What you will do ->
Wherever "SEVREFLAIFERLAAAAKGPILKALIEQAASAVRKYLAGAGARELKKALTDVWNKLKELRGSFPESEEPHFEEFKEAIADLFYVLSQ" occurs in the entries, copy the line that holds it.

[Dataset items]
=== Begin Enclosure ===

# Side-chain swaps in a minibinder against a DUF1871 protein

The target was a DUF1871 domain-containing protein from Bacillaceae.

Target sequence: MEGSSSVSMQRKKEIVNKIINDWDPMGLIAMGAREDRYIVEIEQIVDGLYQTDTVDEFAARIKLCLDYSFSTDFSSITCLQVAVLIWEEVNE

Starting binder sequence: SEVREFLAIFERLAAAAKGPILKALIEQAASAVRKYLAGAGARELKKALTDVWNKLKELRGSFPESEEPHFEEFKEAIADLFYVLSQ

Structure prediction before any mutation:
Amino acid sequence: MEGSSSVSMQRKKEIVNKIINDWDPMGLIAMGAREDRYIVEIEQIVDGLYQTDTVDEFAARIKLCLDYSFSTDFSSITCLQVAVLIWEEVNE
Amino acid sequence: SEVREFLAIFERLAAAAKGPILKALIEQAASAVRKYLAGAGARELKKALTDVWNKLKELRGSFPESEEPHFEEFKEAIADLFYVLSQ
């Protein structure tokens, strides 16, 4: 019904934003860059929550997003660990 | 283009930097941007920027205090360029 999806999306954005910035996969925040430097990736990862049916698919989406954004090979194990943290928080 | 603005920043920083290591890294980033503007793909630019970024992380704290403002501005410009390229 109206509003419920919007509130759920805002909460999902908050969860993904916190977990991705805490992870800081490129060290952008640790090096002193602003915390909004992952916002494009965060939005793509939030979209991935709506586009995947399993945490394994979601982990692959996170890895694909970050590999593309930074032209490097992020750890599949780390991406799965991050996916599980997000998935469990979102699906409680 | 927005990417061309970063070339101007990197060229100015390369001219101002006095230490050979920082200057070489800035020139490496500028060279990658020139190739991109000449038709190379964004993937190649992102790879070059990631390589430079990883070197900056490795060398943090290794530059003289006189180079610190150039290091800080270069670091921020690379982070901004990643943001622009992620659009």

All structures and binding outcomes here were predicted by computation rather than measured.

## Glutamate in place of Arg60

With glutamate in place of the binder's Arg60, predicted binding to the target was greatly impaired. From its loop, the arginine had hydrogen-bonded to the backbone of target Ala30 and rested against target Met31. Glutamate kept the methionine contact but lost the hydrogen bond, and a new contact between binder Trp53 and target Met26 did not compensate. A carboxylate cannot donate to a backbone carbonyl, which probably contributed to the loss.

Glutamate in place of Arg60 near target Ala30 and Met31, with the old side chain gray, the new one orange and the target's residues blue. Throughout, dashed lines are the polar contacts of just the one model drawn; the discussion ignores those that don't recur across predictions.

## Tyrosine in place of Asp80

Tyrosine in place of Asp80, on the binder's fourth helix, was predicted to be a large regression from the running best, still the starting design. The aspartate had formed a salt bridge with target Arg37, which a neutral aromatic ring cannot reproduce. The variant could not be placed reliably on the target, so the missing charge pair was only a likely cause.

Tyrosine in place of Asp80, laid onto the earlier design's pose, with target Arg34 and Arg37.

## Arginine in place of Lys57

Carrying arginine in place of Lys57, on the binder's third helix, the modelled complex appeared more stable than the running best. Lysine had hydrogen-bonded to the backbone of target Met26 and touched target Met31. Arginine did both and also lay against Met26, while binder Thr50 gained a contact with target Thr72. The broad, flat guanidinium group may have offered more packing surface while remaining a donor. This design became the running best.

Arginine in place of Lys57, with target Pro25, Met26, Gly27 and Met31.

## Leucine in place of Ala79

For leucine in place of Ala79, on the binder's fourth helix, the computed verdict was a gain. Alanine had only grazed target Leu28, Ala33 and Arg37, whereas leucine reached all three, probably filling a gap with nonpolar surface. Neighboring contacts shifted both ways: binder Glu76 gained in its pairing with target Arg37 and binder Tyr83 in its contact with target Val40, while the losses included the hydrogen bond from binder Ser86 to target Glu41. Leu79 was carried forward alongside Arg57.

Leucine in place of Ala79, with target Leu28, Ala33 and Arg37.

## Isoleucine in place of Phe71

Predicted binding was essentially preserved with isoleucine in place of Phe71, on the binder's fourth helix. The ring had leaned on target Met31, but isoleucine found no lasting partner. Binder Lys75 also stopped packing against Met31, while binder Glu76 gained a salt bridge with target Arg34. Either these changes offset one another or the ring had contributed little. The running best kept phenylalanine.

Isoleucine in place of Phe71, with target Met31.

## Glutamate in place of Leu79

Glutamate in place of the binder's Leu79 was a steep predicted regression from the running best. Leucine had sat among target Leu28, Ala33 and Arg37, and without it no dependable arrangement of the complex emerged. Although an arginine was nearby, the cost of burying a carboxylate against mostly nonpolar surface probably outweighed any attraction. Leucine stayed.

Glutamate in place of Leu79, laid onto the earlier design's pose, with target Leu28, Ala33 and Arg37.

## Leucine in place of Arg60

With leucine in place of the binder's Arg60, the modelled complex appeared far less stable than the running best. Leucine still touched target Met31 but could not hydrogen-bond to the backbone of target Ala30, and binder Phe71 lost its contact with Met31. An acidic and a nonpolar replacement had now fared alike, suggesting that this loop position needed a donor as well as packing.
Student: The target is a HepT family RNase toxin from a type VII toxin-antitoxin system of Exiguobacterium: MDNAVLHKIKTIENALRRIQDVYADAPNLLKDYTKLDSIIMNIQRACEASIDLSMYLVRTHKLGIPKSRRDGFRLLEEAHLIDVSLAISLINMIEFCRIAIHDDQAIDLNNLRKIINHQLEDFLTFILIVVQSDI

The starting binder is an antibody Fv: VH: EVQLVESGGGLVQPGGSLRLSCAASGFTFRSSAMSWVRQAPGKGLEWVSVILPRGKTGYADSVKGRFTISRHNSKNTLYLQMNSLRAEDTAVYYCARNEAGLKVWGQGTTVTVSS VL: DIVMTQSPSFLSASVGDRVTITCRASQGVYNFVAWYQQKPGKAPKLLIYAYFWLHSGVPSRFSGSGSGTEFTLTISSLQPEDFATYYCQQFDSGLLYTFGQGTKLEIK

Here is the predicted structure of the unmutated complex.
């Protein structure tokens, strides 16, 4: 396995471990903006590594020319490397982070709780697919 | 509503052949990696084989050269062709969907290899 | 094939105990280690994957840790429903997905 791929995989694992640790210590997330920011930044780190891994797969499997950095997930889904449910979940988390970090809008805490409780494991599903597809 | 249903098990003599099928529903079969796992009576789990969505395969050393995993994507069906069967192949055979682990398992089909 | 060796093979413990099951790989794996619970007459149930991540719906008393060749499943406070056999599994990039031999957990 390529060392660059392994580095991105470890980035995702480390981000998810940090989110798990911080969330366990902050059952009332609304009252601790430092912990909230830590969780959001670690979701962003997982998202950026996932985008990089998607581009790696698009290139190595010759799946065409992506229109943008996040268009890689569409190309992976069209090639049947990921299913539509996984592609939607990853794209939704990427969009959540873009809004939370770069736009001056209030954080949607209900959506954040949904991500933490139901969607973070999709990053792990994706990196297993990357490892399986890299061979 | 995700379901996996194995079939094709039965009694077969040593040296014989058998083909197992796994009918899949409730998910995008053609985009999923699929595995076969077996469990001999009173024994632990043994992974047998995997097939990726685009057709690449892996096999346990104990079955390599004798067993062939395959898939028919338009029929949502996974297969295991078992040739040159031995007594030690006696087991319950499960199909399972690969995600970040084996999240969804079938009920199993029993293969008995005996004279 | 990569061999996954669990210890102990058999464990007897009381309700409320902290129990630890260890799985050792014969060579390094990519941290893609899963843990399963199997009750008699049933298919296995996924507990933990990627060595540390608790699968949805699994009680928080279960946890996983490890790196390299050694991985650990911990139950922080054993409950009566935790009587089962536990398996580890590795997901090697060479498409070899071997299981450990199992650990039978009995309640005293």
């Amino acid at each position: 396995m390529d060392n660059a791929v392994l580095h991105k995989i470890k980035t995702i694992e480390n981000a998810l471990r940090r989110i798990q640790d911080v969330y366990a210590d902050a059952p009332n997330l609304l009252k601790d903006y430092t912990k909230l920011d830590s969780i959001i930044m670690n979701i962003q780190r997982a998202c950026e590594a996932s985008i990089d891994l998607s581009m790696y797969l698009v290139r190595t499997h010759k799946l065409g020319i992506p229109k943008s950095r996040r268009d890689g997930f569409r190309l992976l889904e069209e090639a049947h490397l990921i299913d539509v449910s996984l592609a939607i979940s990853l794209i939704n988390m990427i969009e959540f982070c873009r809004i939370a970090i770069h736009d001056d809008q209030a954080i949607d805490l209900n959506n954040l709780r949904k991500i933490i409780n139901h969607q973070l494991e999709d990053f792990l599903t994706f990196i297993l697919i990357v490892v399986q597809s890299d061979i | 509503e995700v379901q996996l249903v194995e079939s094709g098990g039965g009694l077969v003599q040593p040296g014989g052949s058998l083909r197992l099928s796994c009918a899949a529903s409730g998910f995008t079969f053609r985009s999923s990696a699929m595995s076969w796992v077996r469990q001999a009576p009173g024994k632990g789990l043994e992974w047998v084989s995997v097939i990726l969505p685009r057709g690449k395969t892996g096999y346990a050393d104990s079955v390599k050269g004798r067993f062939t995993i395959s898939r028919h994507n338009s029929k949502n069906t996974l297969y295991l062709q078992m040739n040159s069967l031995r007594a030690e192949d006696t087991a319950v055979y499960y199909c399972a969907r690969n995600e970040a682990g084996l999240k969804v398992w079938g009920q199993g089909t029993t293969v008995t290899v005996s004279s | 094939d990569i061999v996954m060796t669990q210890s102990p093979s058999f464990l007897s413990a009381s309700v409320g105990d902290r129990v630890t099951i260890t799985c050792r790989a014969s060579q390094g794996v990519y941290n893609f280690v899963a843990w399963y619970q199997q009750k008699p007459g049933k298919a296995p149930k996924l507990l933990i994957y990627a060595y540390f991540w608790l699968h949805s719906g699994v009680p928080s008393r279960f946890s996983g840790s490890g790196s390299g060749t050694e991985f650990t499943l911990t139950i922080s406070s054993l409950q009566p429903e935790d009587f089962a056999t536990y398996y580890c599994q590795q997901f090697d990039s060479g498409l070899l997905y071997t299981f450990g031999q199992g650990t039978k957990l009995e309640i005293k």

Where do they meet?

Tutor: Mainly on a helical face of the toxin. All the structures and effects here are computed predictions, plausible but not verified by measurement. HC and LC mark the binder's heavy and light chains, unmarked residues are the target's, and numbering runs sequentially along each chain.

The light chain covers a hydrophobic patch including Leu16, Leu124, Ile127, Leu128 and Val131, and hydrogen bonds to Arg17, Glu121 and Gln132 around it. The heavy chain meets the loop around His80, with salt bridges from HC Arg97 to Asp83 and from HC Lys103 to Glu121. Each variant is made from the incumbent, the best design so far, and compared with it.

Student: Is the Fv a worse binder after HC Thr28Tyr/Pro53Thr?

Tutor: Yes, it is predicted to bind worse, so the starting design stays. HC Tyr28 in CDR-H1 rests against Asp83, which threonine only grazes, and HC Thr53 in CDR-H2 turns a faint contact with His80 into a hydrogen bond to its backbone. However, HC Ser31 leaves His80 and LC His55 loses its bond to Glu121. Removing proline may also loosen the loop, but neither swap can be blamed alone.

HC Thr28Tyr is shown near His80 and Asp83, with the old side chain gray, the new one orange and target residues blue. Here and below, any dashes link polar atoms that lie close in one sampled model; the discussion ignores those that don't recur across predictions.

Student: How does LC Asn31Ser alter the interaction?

=== End Enclosure ===

Answer space ->
Starting binder sequence: SEVREFLAIFERLAAAAKGPILKALIEQAASAVRKYLAGAGARELKKALTDVWNKLKELRGSFPESEEPHFEEFKEAIADLFYVLSQ
Amino acid sequence: SEVREFLAIFERLAAAAKGPILKALIEQAASAVRKYLAGAGARELKKALTDVWNKLKELRGSFPESEEPHFEEFKEAIADLFYVLSQ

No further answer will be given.